- **TASK PROMPT**: When you reach the line containing "Consultant: That design, by", please repeat it and every line after it exactly, through the end of the listing below, skipping pictures.

Content starts

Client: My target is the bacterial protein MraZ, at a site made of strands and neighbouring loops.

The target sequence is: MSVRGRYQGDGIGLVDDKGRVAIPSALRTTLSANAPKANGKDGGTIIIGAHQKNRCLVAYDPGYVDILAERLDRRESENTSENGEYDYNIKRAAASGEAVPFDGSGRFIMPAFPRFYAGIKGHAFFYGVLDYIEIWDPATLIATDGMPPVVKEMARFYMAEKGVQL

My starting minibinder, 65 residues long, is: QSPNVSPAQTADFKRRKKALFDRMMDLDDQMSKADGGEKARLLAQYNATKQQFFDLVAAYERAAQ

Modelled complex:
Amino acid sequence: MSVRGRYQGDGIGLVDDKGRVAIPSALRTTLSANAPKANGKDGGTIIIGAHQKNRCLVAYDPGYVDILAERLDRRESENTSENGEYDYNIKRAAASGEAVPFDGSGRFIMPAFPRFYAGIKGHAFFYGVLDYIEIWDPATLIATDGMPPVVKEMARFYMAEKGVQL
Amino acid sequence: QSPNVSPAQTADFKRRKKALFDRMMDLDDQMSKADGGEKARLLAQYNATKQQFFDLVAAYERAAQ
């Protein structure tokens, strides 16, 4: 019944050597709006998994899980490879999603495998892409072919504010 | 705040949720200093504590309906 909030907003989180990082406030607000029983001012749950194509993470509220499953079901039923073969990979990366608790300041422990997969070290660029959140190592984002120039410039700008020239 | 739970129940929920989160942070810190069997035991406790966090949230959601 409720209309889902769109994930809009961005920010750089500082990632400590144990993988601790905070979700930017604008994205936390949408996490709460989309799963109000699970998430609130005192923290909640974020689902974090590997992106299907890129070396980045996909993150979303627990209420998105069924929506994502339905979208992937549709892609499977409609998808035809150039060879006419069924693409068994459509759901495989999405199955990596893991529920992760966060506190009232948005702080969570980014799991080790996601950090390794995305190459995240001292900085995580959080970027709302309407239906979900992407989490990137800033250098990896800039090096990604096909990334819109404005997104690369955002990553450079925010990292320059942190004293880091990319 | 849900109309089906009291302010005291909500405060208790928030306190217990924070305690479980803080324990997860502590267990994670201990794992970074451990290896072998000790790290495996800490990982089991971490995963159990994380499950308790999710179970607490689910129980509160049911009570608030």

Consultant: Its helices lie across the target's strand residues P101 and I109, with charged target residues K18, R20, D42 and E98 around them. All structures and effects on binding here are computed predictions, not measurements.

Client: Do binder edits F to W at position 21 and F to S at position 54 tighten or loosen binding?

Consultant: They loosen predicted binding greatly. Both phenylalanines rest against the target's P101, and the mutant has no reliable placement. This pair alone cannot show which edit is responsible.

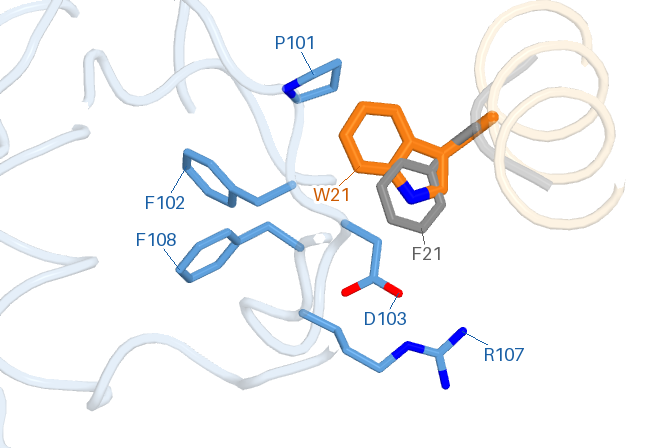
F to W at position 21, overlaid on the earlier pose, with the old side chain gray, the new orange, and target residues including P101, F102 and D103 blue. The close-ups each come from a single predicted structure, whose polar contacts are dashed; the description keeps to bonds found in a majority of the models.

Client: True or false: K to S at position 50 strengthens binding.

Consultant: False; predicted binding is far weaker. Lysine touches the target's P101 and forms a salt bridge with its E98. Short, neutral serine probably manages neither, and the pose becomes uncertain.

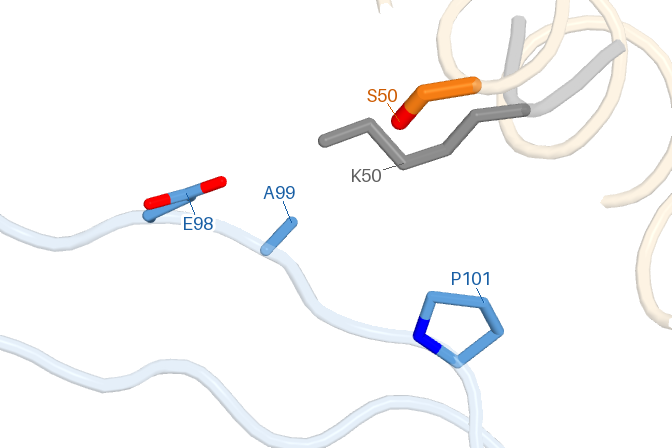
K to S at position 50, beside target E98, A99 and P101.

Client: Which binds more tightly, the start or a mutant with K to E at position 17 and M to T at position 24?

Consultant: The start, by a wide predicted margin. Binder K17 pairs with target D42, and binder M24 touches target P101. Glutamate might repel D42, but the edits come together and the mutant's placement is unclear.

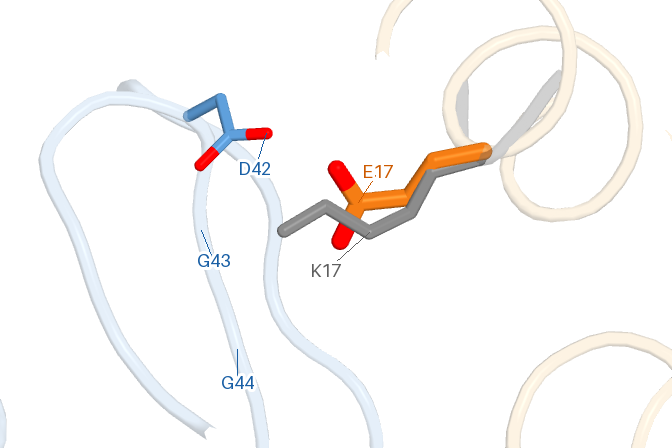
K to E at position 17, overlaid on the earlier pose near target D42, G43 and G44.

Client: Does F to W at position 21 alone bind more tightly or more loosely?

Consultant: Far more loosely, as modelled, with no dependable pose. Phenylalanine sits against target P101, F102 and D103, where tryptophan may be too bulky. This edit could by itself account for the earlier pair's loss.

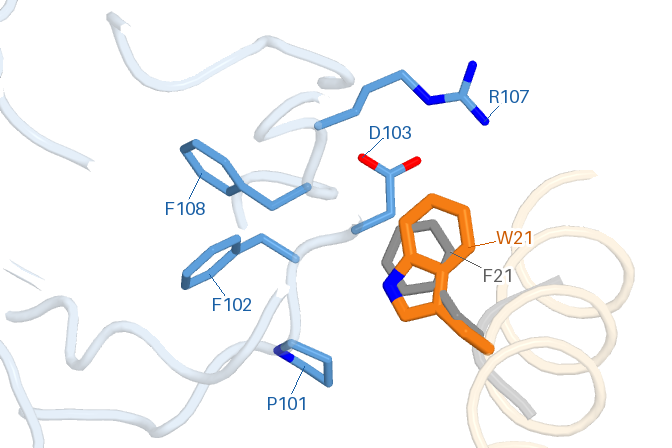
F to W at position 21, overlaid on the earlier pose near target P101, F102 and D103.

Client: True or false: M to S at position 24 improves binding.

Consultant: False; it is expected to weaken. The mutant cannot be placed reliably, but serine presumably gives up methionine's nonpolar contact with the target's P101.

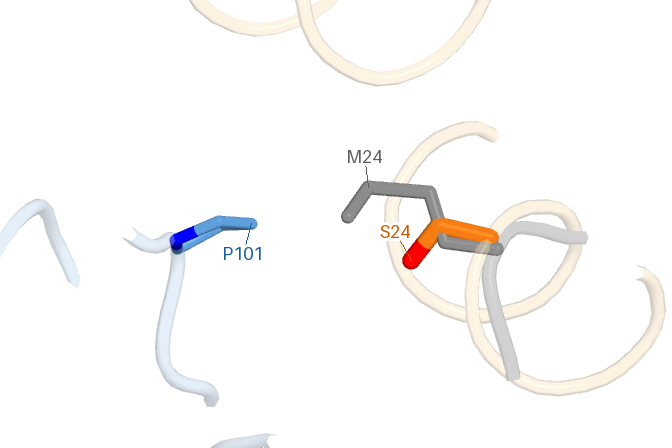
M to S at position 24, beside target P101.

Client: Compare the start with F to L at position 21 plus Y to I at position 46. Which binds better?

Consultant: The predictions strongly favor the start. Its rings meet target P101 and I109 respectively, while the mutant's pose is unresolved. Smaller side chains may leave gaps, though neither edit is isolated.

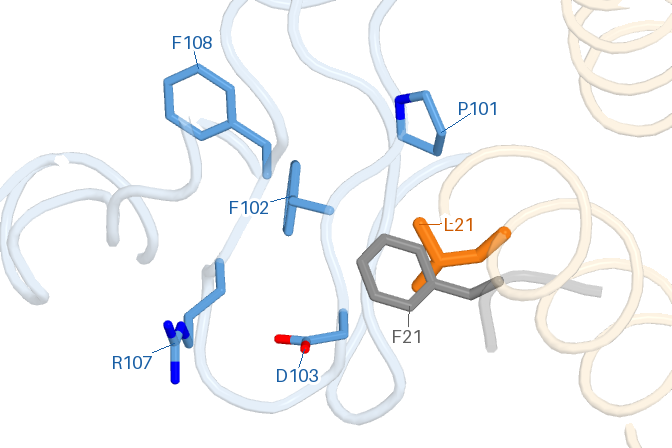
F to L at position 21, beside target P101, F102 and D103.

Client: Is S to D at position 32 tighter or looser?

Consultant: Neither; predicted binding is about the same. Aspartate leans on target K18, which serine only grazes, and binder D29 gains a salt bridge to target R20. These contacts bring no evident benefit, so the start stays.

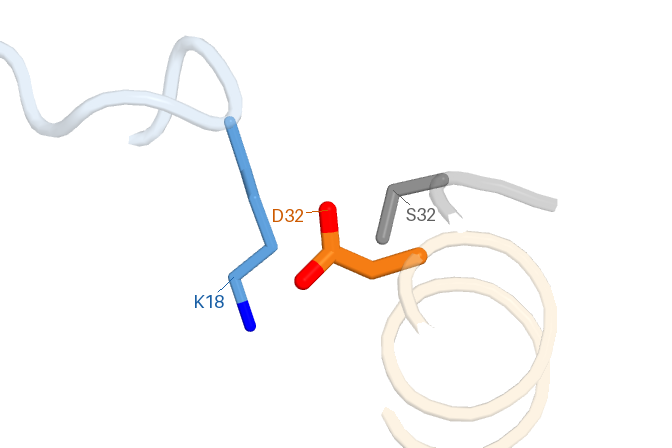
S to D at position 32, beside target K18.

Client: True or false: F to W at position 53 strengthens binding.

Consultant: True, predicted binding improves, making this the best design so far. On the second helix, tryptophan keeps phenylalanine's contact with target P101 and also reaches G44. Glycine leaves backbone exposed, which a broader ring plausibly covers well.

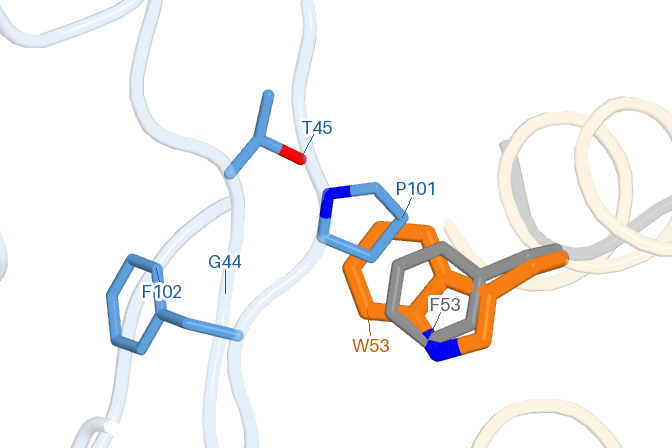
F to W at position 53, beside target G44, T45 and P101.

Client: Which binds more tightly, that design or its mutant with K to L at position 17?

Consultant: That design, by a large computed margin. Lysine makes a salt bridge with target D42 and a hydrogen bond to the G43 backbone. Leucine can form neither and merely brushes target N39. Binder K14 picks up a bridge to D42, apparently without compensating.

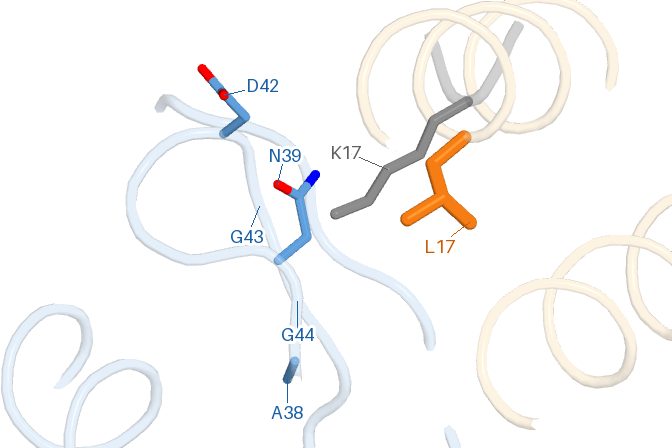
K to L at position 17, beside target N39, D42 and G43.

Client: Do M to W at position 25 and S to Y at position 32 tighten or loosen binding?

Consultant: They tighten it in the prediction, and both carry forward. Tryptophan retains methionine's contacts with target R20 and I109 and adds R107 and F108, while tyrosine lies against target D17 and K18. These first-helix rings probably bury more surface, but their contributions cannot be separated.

Content ends

- **RESULT OF THIS TASK**:
Consultant: That design, by a large computed margin. Lysine makes a salt bridge with target D42 and a hydrogen bond to the G43 backbone. Leucine can form neither and merely brushes target N39. Binder K14 picks up a bridge to D42, apparently without compensating.

K to L at position 17, beside target N39, D42 and G43.

Client: Do M to W at position 25 and S to Y at position 32 tighten or loosen binding?

Consultant: They tighten it in the prediction, and both carry forward. Tryptophan retains methionine's contacts with target R20 and I109 and adds R107 and F108, while tyrosine lies against target D17 and K18. These first-helix rings probably bury more surface, but their contributions cannot be separated.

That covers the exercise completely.